2013 Fiscal Year Research-status Report
微小分散液滴を利用したバイオメディカル分析法の開発
Project/Area Number |
25410153
|
Research Category |
Grant-in-Aid for Scientific Research (C)
|
Research Institution | Doshisha University |
Principal Investigator |
橋本 雅彦 同志社大学, 理工学部, 准教授 (20439251)
|
Project Period (FY) |
2013-04-01 – 2016-03-31
|
Keywords | 油中水滴 / 単分散性 / 一分子PCR / マイクロ流体チップ |
Research Abstract |
研究実施計画に記した通り、平成25年度は本研究課題における第一ステージと位置付け、微小分散液滴を基盤とした変異解析プラットフォームを構築するためのプロセス要素技術の開発に取り組んだ。
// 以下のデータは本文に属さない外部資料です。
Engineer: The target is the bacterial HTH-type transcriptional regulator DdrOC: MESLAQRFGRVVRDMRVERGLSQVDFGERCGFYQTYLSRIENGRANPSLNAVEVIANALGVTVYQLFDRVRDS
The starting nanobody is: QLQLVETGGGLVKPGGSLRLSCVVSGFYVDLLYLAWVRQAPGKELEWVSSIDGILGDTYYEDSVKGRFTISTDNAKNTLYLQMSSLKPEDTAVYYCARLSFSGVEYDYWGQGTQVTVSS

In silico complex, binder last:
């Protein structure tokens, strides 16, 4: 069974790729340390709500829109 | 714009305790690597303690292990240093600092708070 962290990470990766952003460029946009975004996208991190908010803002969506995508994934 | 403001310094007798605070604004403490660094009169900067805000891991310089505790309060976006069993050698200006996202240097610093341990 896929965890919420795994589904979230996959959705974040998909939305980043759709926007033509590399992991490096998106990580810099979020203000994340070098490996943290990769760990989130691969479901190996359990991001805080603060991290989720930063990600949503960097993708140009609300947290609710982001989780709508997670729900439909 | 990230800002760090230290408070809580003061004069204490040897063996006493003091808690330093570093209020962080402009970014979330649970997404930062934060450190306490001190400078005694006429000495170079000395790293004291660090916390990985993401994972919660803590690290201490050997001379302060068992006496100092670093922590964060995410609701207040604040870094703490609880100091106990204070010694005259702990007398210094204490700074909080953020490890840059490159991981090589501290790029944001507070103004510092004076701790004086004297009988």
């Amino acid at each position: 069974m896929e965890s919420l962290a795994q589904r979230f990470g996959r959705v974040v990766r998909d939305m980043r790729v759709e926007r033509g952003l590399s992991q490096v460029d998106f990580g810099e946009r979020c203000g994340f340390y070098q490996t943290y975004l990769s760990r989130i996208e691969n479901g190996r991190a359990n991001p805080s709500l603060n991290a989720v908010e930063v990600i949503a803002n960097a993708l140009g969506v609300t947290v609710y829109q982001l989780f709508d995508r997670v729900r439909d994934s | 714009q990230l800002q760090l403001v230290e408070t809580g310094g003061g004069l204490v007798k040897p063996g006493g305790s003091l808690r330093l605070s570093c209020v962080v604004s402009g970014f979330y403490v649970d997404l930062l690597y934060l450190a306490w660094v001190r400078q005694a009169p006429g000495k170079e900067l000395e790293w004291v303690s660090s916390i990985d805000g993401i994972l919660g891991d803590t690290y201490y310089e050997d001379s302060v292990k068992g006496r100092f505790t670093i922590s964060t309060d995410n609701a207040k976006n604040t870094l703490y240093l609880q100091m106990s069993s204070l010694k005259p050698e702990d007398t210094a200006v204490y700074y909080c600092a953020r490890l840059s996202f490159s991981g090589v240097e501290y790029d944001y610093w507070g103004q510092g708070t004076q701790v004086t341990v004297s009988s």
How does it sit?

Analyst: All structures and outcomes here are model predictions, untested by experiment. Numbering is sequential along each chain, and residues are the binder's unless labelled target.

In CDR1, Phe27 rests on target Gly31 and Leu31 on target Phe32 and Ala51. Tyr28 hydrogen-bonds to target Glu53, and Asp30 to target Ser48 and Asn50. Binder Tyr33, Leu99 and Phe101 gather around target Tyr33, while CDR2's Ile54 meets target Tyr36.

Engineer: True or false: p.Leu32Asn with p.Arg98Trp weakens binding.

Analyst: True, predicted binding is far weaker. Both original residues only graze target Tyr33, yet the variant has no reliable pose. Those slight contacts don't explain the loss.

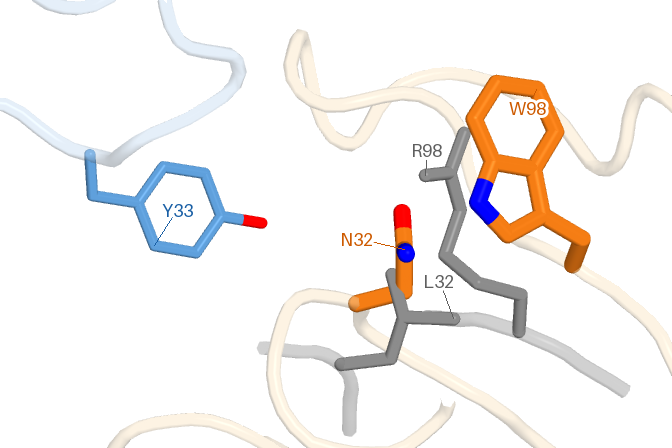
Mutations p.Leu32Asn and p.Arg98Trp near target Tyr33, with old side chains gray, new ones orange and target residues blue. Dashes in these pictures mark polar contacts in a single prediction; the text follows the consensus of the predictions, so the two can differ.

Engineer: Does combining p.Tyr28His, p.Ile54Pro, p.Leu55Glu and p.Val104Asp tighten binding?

とりわけ、分散液滴調製プロセスの開発に重点的に取り組んだ。 まず、マイクロミキサーやホモジナイザーを用いることで油中水滴の作製を試みたが、目的とする単分散性および安定性の高い液滴を調製することはできなかった。そこで、ポリジメチルシロキサン(PDMS)製のマイクロ流体チップを新たに設計し、極めて粒径の揃った油中水滴を作製することを試みた。チップ上のマイクロチャンネルの寸法、油相・水相の組成および送液速度など様々な因子の最適化を行うことにより、極めて単分散性の高い油中液滴を作製することに成功した。生成した液滴の平均粒径はおよそ90ミクロンであり、その多分散インデックスは2%以下であった。また、このような粒径の揃った液滴5万個をおよそ100分で作製することが可能であった。ここで得られた液滴数は、試料中のDNA分子の個々に対して微小反応容器と成り得る充分な数である。そこで、これらの単分散液滴にDNA一分子ずつを内包させ、ポリメラーゼ連鎖反応(PCR)を行った。35回の熱サイクル後の液滴を観察したところ、液滴の崩壊は観られず本液滴の高い安定性が示された。また、液滴内にて一分子からのPCR増幅が進行しているか確認したところ、増幅が達成されたことを示す蛍光シグナルが一部の液滴において観られ、この蛍光を示した液滴の数はポアソン分布から予測される値と良好な一致を示した。
|
Current Status of Research Progress |
Current Status of Research Progress
2: Research has progressed on the whole more than it was originally planned.
Reason
平成25年度は、単分散性の高い油中水滴を作製することを主たる目的としており、予定通り粒径が極めて良好に揃った液滴をマイクロ流体技術を用いて調製することを達成したため。また、DNA一分子ずつが個々の液滴に内包されていることが、一分子PCR実験結果から裏付けられたため。
|
Strategy for Future Research Activity |
平成25年度の研究実施計画が概ね達成されたため、平成26年度は当初実施計画に記した検討内容を実施していく。しかし、平成25年度に達成することができなかった項目として液滴作製の高速性が挙げられるため、この点については平成26年度も引き続き検討を重ねる。